The unfortunate result of allowing anti-intellectuals to participate in governance....
A result of Politicians who want to control something they just don't understand. Even worse they don't possibly comprehend the choices of their decisions. It's a bit of a hypocrisy that Congress doesn't care what happens with spying, just as long as it doesn't happen to them.
That said, secrets can be exposed and hard to remove. (ie: Eternal Blue/Wanna Cry) and the ramifications ever lasting. The weakest link isn't the technology, but the people who use it and maintain it. People make mistakes. It's part of human nature. And the devices made by man (including back doors) therefore can be inherent with bad design choices including exploitable ones. No amount of code reviews, design, and security procedures can stop the weakest link: A dumb person (IE: A contractor who installed cracked keys on his classified laptop.) Or a politician who doesn't even listen to security rules (IE: Hillary Clinton's private email server)
There are only two remote controlled systems that are critical and can't be compromised. (Power plant controls, and our nuclear defenses) Why? Because there is no complete digital point A -> B and the technology is proprietary to just one specific system. The final end point of said commands is controlled by a human being. They are the ones who manually throw the switches on an isolated system. Quite simply compromising a device through a digital chain opens it up to remote compromise by threat actors.
It's entirely possible the back door can be exploited by other actors who the government did not intend. For example, a Russian, North Korean, Iranian, or Chinese hacker group may compromise someone in a sensitive position here in the USA. Look how WannaCry and Stuxnet type viruses were used against the public after they were exposed.
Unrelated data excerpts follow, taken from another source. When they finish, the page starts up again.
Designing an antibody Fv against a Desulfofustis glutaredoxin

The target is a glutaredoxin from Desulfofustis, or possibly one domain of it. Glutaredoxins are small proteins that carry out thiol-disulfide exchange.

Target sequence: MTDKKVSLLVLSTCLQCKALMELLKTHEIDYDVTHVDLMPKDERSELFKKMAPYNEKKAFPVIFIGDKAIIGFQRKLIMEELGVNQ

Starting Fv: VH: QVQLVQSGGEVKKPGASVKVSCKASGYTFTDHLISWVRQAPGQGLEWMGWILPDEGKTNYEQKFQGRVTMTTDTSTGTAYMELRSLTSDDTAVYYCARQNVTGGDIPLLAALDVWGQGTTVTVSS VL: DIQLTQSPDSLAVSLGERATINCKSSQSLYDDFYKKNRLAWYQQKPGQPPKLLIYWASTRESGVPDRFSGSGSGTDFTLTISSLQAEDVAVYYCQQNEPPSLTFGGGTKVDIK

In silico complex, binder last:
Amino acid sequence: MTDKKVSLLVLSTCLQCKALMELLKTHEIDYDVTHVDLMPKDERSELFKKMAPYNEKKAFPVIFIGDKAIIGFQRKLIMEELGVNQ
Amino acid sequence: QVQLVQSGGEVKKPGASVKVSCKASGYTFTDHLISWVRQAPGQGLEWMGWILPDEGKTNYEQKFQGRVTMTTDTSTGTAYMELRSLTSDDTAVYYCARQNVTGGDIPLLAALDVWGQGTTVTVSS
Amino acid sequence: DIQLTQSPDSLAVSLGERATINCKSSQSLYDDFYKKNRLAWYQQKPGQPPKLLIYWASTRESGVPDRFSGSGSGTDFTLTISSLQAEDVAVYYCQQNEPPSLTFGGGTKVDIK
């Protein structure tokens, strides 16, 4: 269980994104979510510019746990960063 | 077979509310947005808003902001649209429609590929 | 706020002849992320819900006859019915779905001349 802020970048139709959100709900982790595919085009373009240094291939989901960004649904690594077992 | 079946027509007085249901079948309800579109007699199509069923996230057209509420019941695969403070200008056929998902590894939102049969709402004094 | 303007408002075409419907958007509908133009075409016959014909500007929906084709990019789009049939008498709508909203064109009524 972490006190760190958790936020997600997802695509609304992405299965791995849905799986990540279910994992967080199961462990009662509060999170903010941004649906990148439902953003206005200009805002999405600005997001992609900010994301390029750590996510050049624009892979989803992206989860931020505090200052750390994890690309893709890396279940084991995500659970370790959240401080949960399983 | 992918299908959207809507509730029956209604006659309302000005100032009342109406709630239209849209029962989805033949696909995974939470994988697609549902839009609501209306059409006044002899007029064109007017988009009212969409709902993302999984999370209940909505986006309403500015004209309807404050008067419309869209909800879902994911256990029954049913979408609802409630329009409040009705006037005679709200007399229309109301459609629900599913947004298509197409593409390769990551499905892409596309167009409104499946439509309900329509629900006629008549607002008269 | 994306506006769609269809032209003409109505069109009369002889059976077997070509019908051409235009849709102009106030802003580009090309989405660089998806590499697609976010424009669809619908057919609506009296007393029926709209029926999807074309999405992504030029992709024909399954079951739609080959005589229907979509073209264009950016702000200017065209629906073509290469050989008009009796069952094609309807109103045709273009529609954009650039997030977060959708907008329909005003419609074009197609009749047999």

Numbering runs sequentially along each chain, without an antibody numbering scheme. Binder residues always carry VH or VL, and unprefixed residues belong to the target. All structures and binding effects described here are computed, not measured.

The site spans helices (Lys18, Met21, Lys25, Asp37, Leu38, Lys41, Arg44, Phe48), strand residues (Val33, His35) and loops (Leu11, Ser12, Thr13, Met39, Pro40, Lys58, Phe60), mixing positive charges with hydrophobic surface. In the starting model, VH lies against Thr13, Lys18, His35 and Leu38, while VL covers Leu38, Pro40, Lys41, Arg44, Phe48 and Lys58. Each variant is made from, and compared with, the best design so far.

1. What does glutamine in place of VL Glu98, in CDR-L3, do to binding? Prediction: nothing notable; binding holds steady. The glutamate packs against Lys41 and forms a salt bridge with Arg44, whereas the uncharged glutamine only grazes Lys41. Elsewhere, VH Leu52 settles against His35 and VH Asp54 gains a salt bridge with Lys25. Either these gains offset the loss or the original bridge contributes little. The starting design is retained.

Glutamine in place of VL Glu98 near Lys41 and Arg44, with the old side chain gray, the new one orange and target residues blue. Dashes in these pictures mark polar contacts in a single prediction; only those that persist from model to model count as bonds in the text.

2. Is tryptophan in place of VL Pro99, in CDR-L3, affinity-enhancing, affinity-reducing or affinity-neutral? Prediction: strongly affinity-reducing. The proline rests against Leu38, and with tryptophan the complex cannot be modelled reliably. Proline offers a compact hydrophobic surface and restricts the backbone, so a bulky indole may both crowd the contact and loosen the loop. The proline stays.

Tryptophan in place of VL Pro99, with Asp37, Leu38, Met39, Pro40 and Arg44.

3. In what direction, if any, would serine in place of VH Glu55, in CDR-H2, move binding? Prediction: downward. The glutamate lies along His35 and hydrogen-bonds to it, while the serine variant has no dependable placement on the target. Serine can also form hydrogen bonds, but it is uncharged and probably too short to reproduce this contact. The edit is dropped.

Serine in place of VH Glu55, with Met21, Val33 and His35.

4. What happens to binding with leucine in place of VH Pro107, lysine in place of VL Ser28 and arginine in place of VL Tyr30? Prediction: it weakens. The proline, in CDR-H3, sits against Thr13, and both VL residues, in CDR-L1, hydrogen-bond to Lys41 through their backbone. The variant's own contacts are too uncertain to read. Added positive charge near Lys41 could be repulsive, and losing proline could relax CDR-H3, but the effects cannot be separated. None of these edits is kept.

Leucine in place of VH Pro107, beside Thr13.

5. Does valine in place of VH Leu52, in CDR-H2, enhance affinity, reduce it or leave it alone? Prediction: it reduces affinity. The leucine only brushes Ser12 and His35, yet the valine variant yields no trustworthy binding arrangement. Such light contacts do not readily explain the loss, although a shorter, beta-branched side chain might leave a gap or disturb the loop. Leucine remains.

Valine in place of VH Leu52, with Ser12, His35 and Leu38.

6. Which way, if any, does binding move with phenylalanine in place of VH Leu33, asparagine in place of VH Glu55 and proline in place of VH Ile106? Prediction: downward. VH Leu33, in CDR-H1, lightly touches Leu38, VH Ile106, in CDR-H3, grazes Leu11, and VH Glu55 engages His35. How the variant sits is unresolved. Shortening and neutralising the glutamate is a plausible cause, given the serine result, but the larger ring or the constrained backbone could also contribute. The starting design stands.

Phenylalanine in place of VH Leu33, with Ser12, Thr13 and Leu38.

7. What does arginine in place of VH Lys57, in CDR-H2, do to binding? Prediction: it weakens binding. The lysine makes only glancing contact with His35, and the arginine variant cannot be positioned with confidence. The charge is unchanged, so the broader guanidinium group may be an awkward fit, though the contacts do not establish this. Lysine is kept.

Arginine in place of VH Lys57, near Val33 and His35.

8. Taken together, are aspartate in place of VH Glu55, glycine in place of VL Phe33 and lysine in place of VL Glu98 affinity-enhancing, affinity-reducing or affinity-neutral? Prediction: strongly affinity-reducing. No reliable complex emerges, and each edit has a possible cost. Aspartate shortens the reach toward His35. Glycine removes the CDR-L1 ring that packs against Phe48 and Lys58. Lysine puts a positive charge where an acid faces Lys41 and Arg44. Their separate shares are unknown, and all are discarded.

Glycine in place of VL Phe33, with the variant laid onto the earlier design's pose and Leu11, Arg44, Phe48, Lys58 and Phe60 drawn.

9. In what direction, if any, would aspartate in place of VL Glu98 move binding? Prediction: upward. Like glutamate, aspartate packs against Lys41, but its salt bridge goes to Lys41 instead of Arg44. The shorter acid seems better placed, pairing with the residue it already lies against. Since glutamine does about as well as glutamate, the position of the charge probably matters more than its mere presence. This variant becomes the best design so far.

There are always new ways to exploit once was thought safe. That includes encryption (WEP/WPA/TLS 1, etc...) and APIs (SMBv1, Struts) , languages (Javascript) and hardware (RowHammer/Spectre/Meltdown)
And to be honest they don't need more back doors. They solved a lot of these problems YEARS ago. They don't try to get around the encryption. They just compromise the end point where the end encryption happens. This way you have full access to that data and everything on that device that might be related.
Theres also another unintended side effect: If backdoors are suspected in your product, then the customers in question will move away from your product. There's a reason China is creating their own OS and CPU chips. And there's a reason the USA refuses to use Huawei isn't allowed to sell 5G infrastructure to the USA.